Cloudflare will block mixed-use AI crawlers from ad-supported pages by default

Cloudflare is making it harder for AI companies to scrape the open web for free. Starting September 15, 2026, the company’s default settings will block “mixed-use” crawlers, bots that both index content for search and collect it for AI training or agentic services, from any page that hosts advertisements.

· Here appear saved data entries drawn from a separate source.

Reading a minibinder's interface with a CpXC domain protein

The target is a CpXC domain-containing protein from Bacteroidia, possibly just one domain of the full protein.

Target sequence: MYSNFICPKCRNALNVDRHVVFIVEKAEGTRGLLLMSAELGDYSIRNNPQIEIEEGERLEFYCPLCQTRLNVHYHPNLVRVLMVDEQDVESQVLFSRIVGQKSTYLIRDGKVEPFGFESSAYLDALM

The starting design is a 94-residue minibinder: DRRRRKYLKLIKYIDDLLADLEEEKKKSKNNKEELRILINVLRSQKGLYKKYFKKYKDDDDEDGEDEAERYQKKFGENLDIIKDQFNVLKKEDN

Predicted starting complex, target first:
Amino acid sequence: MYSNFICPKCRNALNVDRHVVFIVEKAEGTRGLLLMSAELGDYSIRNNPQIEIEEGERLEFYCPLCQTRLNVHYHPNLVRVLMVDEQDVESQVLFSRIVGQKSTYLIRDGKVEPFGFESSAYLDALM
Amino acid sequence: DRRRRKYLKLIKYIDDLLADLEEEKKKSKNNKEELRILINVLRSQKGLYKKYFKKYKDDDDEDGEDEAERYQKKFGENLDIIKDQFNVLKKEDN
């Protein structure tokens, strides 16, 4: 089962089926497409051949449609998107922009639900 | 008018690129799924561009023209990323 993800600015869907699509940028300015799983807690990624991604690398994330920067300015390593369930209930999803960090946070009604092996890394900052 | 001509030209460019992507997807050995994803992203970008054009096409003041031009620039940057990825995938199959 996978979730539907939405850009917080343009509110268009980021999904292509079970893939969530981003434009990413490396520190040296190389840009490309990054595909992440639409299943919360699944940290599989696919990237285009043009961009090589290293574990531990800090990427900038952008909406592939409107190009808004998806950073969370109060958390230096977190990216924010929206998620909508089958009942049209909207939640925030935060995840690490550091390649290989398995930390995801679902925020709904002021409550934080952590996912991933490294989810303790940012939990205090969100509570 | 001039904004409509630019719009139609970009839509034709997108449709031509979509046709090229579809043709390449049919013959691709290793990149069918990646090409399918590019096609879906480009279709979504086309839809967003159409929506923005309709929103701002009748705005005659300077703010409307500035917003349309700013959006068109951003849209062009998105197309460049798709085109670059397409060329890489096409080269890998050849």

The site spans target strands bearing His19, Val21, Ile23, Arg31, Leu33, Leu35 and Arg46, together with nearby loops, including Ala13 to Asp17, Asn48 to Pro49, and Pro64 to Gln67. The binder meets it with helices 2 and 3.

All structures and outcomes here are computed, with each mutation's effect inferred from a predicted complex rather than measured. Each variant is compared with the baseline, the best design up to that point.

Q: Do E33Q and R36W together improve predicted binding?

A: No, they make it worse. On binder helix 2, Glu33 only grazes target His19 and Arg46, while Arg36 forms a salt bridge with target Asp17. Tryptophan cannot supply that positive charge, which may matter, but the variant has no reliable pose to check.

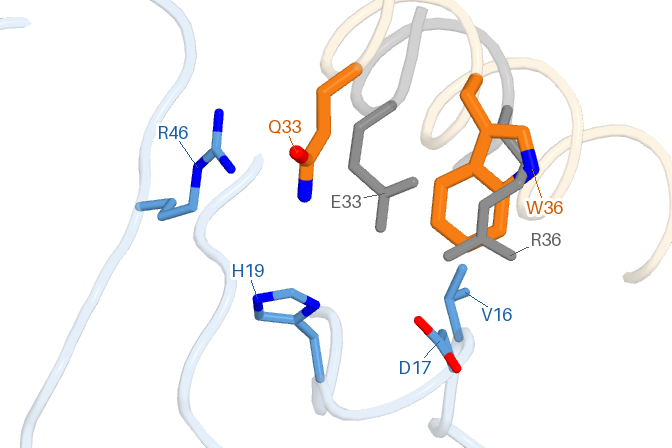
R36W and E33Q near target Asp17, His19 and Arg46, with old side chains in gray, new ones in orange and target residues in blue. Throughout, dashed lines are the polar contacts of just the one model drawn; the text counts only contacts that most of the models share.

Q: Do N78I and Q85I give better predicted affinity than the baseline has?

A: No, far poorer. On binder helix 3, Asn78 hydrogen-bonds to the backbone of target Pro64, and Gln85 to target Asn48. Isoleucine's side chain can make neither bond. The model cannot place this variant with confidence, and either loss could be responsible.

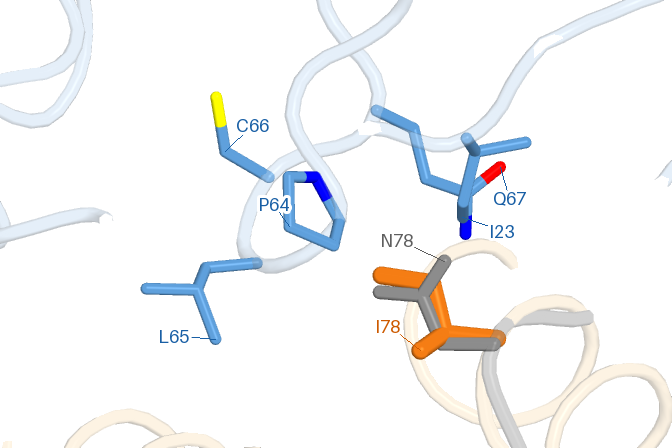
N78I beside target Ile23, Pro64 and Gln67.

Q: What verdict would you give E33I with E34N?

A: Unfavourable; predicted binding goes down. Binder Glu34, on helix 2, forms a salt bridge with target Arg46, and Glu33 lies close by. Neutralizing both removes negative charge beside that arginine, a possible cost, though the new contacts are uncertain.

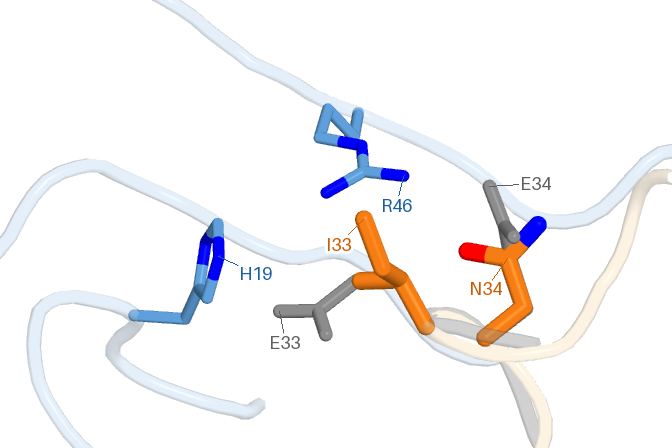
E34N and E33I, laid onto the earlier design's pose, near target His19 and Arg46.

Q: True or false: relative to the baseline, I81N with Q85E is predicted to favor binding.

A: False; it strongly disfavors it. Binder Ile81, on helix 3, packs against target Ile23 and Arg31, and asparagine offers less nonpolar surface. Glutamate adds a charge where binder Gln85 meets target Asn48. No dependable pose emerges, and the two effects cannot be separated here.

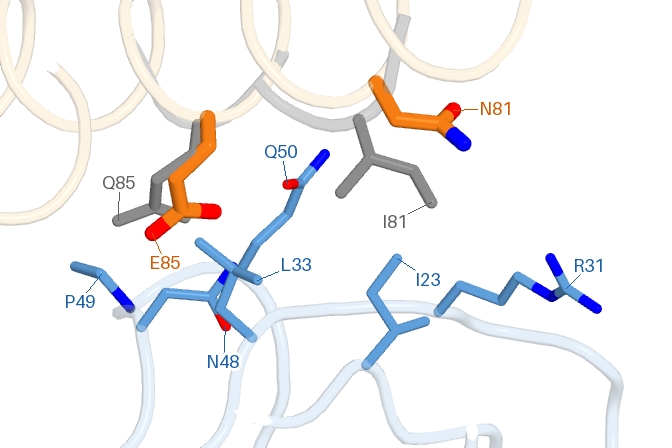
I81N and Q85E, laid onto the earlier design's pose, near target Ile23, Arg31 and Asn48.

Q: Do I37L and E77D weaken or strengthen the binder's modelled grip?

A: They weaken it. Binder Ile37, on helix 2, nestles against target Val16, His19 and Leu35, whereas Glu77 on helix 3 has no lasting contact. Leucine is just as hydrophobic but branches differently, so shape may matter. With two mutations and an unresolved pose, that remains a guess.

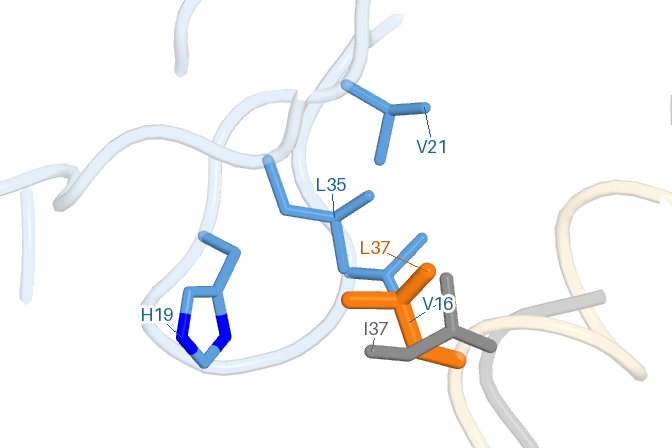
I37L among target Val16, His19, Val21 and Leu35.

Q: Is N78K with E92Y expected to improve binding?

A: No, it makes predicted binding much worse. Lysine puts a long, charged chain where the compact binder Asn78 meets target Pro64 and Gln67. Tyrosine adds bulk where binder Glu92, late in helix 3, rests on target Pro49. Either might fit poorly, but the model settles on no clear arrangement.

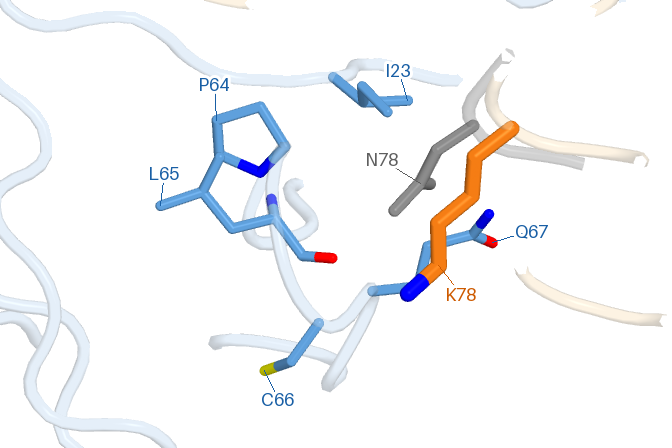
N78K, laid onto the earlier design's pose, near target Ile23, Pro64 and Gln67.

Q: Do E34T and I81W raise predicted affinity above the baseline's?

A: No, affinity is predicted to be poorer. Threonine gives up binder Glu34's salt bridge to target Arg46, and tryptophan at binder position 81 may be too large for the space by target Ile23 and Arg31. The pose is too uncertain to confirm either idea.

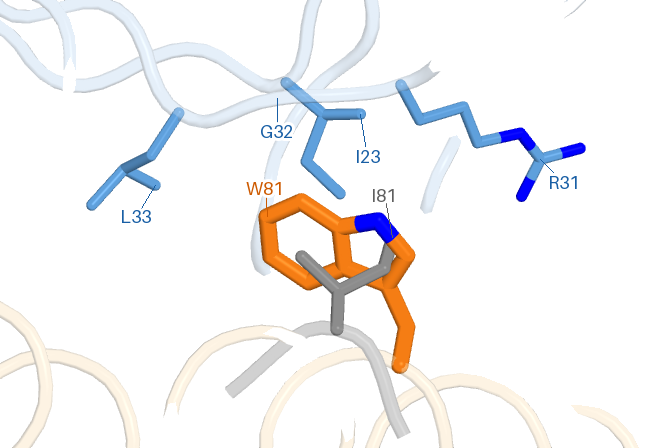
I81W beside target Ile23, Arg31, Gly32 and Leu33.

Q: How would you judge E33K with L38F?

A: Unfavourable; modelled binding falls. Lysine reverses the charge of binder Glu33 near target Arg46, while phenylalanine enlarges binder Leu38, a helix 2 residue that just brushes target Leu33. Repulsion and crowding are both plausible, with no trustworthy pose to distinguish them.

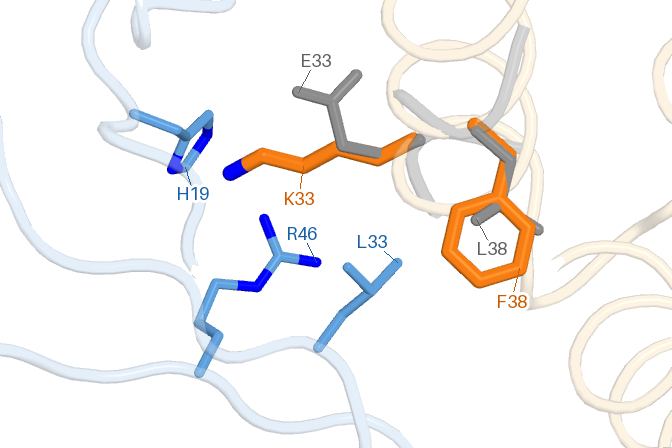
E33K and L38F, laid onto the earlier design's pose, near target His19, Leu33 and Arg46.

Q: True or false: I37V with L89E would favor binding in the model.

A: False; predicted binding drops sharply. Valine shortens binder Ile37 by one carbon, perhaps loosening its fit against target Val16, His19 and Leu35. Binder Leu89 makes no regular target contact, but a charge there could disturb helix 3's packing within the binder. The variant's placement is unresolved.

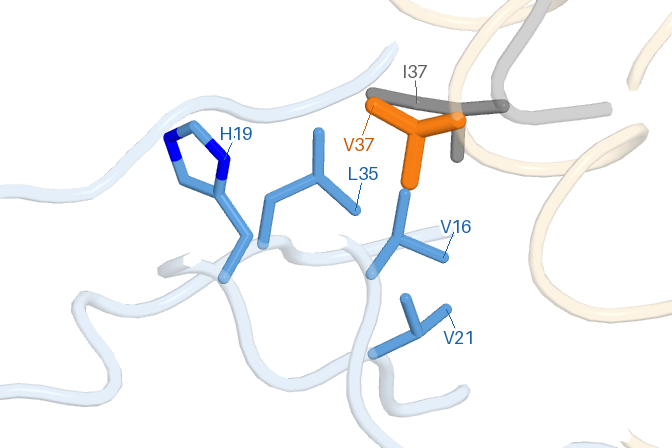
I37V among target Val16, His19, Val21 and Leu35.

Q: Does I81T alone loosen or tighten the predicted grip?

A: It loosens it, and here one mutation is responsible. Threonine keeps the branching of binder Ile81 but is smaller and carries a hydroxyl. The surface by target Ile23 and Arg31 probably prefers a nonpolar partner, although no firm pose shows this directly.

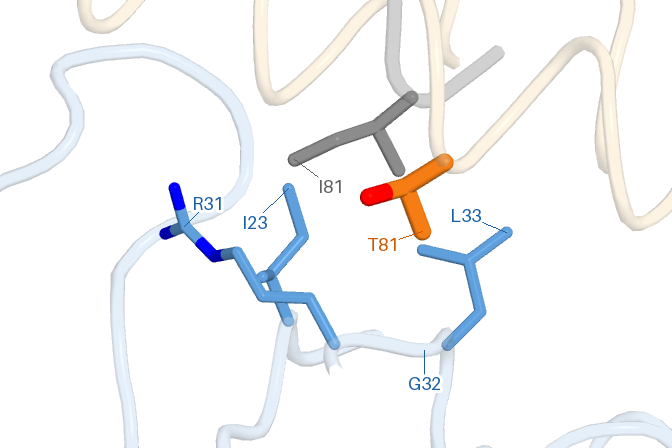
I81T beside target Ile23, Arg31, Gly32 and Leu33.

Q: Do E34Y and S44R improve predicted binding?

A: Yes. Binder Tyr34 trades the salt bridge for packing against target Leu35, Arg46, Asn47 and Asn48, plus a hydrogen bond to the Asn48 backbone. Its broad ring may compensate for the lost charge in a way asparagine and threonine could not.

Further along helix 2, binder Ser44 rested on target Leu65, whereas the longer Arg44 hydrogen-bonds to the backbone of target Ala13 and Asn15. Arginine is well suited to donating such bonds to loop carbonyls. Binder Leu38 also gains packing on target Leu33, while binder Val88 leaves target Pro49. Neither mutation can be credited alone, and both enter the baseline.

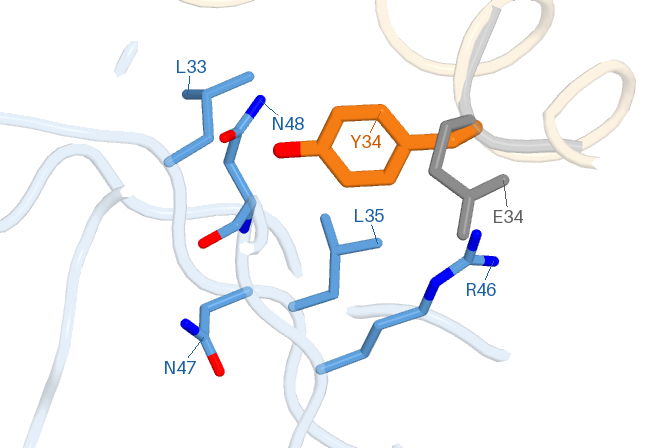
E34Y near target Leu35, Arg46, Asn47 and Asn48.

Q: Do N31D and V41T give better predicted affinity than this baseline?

The policy shift affects new Cloudflare customers, new sites set up by existing customers, and all existing free-tier customers by default. Site owners can opt in to allow mixed-use crawlers, but the burden has shifted: staying open to AI crawlers is now a choice, not the default.

Why now

Cloudflare co-founder and CEO Matthew Prince framed the move as a response to a structural shift in the internet. “Now that the majority of traffic on the internet is non-human, we must go further and act faster so that a sustainable ecosystem can emerge,” he said in a statement.

The company’s data shows that bots have surpassed human traffic online for the first time, a milestone that was not expected until 2027. Of that bot traffic, over 50 percent of AI crawler activity consists of re-fetching pages that have not changed, wasting publisher bandwidth and compute resources.

Google’s advantage

Cloudflare’s announcement takes direct aim at Google’s integrated crawler setup. Google provides a separate bot called Google Extended that lets publishers opt out of AI training and agent use without affecting their search visibility. But Cloudflare argues that Google’s default configuration gives it access to roughly twice as much data as competing AI companies, because publishers cannot easily block Google’s main crawler without also losing search placement.

“Google has access to 2x more information than other AI companies,” Prince noted, calling for mixed-use crawlers to separate search from agent use and training.

The pay-per-use model

The new policy builds on Cloudflare’s earlier efforts to give publishers leverage over AI companies. In 2024, the company launched tools to block unauthorized AI bots. In 2025, it introduced a marketplace where websites could charge for crawling, calling it “Pay Per Crawl.” The new policy evolves that into a “Pay Per Use” model, where publishers are compensated not just when content is fetched, but when it creates value in an AI product.

Initial partners include Ceramic.ai, which pays publishers when their content appears in its AI search results, and You.com, which pays for access to premium content.

What it means for AI companies

The September 15 deadline gives AI companies roughly two and a half months to separate their search indexing crawlers from their training and agent crawlers, or lose access to a significant portion of the ad-supported web. Companies that fail to comply will find their bots blocked by default on Cloudflare’s network, which serves roughly 20 percent of the web.